È esattamente la cifra che serve a Kiev per scongiurare lo spettro della crack e tirare avanti per un altro po’. Ed è lo stesso importo, non un decimale in più, con cui l’Ucraina aveva negoziato a lungo con il Fondo monetario internazionale, arrivando poi a sospendere le trattative, sia con il fondo e sia con l’Unione europea. Gli accordi di associazione e i protocolli sul libero scambio proposti da quest’ultima e rifiutati in extremis da Yanukovich erano sotto molti aspetti collegati proprio al dialogo con il Fmi, che chiedeva a Kiev riforme onerose. Una riguardava l’aumento delle bollette domestiche del gas. Cosa non in linea con le politiche paternalistiche della leadership ucraina (fatture basse, consenso alto).

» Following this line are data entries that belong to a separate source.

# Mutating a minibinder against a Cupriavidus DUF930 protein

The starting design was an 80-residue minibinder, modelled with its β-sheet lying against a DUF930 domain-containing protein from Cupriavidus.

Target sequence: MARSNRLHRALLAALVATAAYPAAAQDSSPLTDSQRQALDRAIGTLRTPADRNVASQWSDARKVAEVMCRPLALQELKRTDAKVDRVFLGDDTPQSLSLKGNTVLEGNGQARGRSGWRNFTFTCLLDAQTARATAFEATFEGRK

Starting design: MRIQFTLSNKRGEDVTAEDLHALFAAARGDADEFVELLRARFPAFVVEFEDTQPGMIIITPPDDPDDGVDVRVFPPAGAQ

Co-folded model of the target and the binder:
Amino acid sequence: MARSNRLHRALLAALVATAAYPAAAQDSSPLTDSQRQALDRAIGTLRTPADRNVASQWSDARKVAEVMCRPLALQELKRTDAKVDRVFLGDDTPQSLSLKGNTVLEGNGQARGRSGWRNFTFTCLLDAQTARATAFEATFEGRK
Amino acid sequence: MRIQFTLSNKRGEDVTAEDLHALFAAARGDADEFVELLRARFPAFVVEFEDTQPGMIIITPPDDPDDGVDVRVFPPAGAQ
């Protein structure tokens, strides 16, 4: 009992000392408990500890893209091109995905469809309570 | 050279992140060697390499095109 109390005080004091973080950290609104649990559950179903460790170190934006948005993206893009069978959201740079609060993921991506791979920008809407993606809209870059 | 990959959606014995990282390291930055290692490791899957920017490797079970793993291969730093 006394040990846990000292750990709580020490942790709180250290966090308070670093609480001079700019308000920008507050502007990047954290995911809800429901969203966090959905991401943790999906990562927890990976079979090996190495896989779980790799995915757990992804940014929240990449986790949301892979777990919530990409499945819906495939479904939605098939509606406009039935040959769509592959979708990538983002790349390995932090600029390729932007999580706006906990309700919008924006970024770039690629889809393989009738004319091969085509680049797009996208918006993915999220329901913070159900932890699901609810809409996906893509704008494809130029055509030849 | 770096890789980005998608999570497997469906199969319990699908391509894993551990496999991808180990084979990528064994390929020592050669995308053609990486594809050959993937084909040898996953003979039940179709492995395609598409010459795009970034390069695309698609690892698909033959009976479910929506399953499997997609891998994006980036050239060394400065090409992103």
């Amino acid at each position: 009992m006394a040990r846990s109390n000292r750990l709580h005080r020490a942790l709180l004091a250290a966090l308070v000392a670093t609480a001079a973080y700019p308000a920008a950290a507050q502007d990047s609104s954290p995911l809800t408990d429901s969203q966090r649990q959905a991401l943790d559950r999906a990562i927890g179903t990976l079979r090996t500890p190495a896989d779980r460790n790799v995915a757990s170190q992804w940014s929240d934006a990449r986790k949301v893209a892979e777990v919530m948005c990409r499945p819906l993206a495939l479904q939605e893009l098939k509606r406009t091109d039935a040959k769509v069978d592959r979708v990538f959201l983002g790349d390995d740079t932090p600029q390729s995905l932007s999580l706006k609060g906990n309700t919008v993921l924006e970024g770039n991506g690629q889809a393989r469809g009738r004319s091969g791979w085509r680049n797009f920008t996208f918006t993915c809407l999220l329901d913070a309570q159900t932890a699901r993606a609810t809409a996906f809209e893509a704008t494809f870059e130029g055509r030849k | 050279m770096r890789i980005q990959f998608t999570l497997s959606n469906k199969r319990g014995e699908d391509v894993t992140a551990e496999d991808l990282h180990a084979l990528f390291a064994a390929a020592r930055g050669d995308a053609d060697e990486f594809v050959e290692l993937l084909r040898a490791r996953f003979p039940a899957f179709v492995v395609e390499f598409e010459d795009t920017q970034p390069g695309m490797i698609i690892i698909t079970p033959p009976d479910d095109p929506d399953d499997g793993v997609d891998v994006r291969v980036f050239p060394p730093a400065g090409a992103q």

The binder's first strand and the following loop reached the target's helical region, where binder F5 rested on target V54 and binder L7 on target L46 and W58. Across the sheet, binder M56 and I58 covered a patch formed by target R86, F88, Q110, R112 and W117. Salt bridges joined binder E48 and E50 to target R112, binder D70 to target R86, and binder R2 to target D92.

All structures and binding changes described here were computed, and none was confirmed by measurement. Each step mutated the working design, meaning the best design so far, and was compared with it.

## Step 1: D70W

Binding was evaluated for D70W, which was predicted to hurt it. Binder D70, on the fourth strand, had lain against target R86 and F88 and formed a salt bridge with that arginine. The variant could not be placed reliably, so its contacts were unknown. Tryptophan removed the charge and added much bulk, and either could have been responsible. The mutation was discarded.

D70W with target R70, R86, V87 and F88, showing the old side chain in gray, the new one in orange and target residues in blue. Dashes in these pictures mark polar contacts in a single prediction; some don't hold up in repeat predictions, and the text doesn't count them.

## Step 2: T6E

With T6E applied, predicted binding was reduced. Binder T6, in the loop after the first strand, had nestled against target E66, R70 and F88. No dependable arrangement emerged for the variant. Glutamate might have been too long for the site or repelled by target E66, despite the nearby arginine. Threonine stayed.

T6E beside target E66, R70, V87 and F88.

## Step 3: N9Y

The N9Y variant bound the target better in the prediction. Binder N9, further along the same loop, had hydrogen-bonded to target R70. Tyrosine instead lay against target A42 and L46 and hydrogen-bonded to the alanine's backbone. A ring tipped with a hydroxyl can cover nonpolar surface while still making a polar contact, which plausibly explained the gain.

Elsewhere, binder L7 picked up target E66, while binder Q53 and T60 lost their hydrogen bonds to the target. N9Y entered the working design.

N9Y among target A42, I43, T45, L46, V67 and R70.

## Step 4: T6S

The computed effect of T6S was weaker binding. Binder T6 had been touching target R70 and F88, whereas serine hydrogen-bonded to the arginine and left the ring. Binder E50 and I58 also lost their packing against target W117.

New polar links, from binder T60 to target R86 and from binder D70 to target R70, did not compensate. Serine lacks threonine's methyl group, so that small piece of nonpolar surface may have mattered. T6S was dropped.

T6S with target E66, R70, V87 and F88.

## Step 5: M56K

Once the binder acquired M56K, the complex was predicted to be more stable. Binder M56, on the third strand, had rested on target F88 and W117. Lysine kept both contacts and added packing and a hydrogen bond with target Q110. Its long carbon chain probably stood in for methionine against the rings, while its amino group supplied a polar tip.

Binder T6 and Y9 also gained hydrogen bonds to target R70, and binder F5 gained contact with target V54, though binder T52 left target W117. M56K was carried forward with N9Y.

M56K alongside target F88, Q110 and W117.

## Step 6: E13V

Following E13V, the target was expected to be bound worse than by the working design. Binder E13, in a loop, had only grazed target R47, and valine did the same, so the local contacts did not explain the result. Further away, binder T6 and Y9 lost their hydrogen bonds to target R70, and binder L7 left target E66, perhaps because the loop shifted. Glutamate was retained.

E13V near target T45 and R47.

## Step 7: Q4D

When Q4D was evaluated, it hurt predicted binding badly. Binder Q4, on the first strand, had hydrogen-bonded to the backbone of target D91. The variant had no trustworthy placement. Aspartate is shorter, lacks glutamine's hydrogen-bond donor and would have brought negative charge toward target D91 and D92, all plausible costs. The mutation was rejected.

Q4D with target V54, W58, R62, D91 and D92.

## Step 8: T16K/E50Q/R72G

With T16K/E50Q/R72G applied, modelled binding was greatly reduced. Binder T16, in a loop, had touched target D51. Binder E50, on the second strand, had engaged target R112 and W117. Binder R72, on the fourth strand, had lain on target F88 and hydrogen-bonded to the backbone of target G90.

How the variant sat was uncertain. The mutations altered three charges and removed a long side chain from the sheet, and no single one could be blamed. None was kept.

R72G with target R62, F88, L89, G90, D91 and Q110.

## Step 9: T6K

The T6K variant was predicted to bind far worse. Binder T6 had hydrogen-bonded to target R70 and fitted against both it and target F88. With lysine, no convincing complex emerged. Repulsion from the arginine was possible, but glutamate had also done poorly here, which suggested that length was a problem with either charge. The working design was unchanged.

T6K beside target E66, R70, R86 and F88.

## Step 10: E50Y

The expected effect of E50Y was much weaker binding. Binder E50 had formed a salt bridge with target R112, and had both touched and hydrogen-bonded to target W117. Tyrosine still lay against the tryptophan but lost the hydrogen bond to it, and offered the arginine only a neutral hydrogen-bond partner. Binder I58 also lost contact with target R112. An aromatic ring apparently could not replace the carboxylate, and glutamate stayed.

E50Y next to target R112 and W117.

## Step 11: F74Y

La Russia di Putin non ha chiesto niente di tutto questo. Ha aperto i rubinetti, punto e basta. Pragmaticamente parlando, Yanukovich ha avuto tutto l’interesse a dire sì al pacchetto del Cremlino. Schiva la bancarotta, non deve fare riforme, può usare quei soldi per qualche provvedimento populista che lo aiuti a tirarsi la volata per le presidenziali di inizio 2015.

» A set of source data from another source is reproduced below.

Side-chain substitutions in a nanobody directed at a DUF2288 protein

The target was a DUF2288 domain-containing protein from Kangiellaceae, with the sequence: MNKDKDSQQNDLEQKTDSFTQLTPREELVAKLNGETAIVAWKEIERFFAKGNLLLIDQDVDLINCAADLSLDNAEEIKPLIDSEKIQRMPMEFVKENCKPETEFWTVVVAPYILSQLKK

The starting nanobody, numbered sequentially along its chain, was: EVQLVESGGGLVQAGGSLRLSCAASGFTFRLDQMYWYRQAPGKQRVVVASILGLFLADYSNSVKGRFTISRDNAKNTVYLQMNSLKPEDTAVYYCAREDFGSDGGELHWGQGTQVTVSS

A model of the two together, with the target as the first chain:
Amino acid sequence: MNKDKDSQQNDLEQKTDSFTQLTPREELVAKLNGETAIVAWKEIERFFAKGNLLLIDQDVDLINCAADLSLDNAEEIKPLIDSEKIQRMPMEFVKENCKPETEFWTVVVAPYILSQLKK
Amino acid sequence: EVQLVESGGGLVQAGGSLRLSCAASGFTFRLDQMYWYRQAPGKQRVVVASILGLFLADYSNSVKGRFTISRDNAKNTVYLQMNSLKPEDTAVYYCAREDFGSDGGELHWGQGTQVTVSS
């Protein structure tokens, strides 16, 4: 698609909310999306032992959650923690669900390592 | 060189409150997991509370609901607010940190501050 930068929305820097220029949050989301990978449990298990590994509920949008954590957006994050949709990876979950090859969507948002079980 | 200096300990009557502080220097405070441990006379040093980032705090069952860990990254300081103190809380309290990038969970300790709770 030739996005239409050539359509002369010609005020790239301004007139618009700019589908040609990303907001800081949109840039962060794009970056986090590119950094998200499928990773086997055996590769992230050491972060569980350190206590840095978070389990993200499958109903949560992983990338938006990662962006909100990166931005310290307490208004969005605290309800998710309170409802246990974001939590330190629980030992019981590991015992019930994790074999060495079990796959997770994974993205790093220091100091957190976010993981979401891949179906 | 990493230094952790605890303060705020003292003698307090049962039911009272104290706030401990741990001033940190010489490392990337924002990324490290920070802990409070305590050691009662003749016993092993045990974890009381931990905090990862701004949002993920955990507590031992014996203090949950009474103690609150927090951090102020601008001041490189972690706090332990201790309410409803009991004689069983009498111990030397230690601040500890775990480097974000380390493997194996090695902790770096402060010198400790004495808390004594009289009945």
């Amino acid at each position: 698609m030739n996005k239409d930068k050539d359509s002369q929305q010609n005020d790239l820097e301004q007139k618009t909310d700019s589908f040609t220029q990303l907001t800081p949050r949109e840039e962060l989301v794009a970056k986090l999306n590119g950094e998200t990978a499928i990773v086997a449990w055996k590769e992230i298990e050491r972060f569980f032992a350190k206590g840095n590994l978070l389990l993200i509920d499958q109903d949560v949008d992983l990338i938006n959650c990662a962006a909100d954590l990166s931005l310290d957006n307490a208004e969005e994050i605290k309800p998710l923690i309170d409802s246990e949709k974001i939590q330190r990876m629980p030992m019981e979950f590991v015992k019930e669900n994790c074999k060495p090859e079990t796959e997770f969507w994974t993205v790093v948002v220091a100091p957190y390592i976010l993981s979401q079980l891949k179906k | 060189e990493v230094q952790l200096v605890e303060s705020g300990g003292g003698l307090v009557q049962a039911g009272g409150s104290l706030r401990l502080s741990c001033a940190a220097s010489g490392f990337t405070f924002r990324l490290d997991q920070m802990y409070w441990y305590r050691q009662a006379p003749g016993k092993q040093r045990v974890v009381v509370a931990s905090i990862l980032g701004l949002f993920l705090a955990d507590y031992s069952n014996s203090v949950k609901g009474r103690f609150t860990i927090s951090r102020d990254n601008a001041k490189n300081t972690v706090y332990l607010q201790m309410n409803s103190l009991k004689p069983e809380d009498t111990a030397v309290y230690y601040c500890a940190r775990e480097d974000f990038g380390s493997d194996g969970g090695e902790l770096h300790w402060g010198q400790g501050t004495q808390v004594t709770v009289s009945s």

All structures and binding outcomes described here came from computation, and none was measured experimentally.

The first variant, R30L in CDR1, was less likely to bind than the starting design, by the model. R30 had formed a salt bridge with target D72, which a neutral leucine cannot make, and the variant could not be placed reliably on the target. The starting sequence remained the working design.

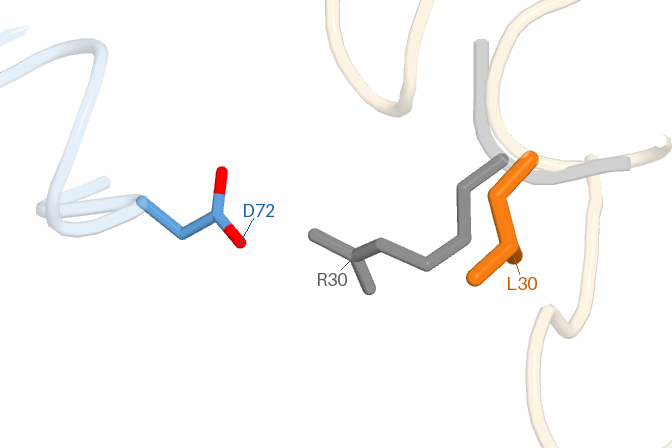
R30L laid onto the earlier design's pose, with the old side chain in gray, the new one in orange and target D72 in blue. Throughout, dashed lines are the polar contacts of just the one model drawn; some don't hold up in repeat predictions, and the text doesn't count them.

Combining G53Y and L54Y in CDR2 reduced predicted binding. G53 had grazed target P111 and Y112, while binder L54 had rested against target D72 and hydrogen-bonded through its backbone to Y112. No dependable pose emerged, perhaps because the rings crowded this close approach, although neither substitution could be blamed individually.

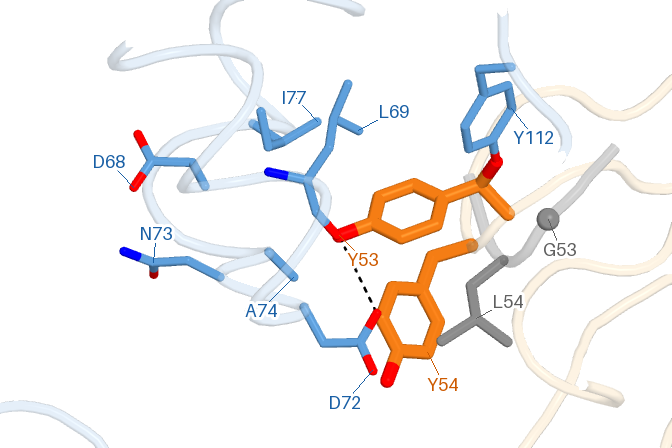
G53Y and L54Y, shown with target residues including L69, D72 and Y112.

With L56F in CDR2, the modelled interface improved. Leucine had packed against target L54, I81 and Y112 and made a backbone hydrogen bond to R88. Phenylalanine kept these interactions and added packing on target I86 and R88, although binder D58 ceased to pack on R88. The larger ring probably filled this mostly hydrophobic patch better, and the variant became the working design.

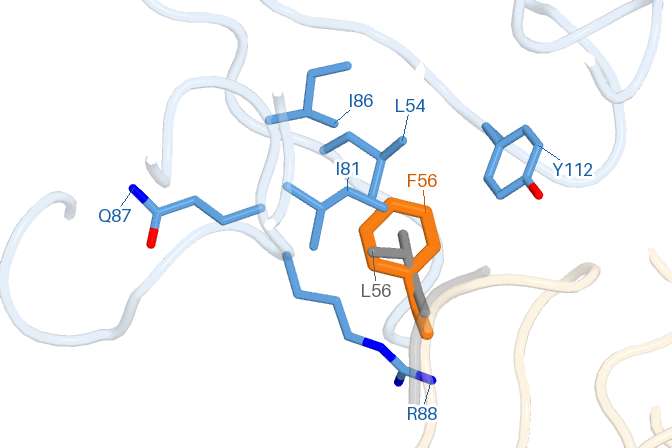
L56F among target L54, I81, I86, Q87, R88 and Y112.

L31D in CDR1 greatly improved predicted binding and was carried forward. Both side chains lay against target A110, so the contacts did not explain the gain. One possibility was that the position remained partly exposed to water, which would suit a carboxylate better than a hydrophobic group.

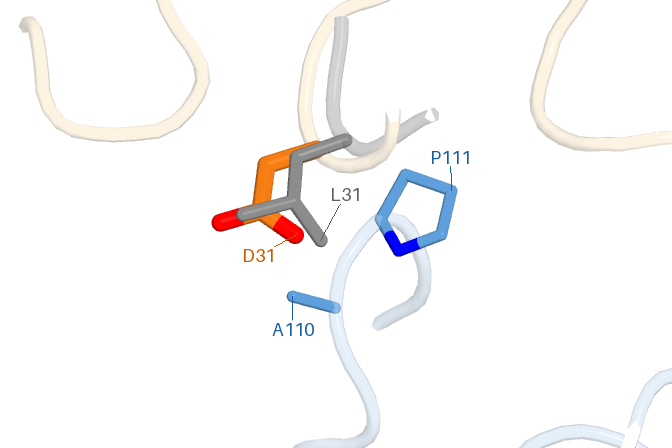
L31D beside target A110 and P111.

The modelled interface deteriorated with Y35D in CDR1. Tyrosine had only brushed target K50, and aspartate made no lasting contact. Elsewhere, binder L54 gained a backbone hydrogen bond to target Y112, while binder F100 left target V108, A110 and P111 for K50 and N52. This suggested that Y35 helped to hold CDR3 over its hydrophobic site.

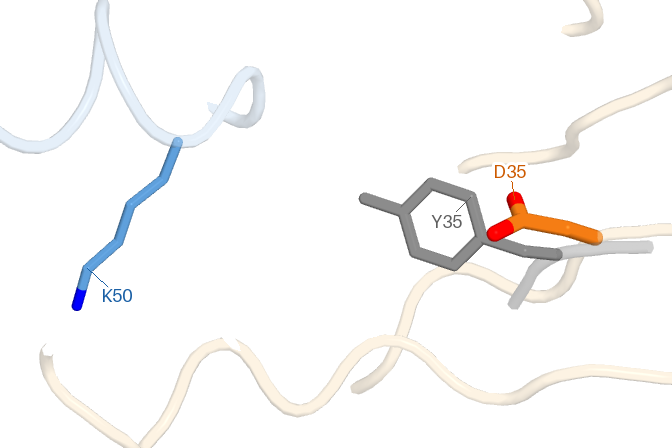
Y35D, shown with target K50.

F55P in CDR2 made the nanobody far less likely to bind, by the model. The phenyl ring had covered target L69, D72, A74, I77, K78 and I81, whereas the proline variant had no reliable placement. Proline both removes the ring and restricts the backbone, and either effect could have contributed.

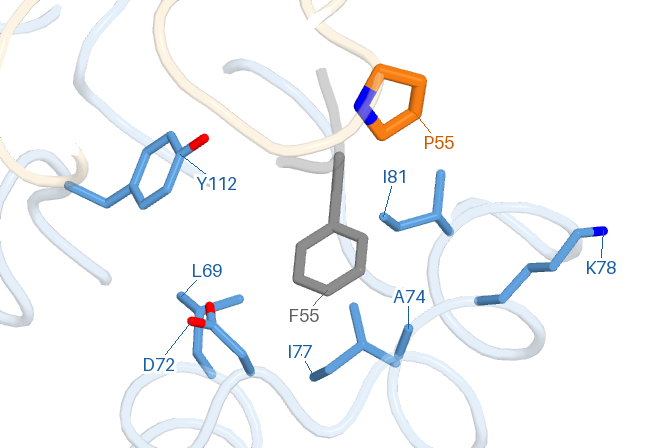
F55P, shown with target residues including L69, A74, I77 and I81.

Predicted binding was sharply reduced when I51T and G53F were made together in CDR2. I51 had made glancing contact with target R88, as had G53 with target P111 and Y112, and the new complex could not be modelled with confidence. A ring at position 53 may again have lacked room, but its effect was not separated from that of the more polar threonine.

Si può presumere che gli accordi siglati ieri al Cremlino chiudano la prima fase della partita ucraina. Nel senso che è difficile, molto difficile che Yanukovich rilanci davvero i negoziati con l’Unione europea, come aveva promesso nei giorni scorsi. Del resto il salvataggio della Russia, non certo disinteressato, potrebbe essere tranquillamente vincolato alla richiesta di non ridiscuterli. Sempre che Bruxelles voglia farlo. Tatticamente parlando potrebbe convenirle aspettare e vedere se e quando eventualmente rilanciare.
Un’occasione potrebbero essere le presidenziali del 2015. Dovessero sancire il cambio della guardia, l’Unione europea potrebbe riprendere il discorso interrotto da Yanukovich lo scorso 21 novembre. Il problema è che non sarà facile battere l’attuale capo di stato. Primo: l’opposizione appare divise in tre grossi blocchi (i nazionalisti di Svoboda, il partito della Tymoshenko e i centristi di Vitali Klitschko) e non sembra orientata a trovare un candidato unico. Secondo: le elezioni suppletive di questa domenica hanno assegnato quattro dei cinque seggi parlamentari in ballo al Partito delle regioni di Yanukovich, dimostrando che non è automatico che le proteste di Kiev spostino montagne di voti. Tre, infine: Putin cercherà sicuramente di dare una mano a Yanukovich. Magari con qualche altro regalo, consegnato a ridosso del voto.
E questo, se non è il punto, è un punto da non sottovalutare. Il presidente russo Putin non ha stima dell’omologo ucraino, ma è consapevole che è al momento attuale è l’unico politico che possa offrire a Mosca garanzie. Si dirà che Yanukovich, in questi mesi, ha cercato di fare il grande accordo con Bruxelles, cosa che potenzialmente avrebbe collocato il paese su un fuso politico sgradito al Cremlino. Vero. Com’è vero che il batti e ribatti con l’Ue può essere servito unicamente come diversivo per alzare la posta con Mosca.
In ogni caso Putin ha concesso a Yanukovich solo lo stretto necessario. C’è da credere che dopo il voto del 2015, ammesso che Yanukovich si confermi al vertice, Putin si ripresenterà con nuove pressioni e magari cercherà di trascinare l’Ucraina nello spazio doganale post-sovietico, anticamera dell’Unione eurasiatica, il progetto strategico con cui Putin intende creare con i suoi vicini un’area coesa, meno facilmente permeabile alle incursioni occidentali. Di questo, ieri, non se n’è parlato. Putin, che non è un fesso, sapeva che se avesse forzato, imponendo l’adesione dell’Ucraina come contropartita, avrebbe potuto dare munizioni micidiali ai dimostranti di Kiev. Che non si schiodano dalla piazza e promettono nuove manifestazioni. E ci si chiede fino a quando avranno la forza, fisica e mentale, di starsene lì.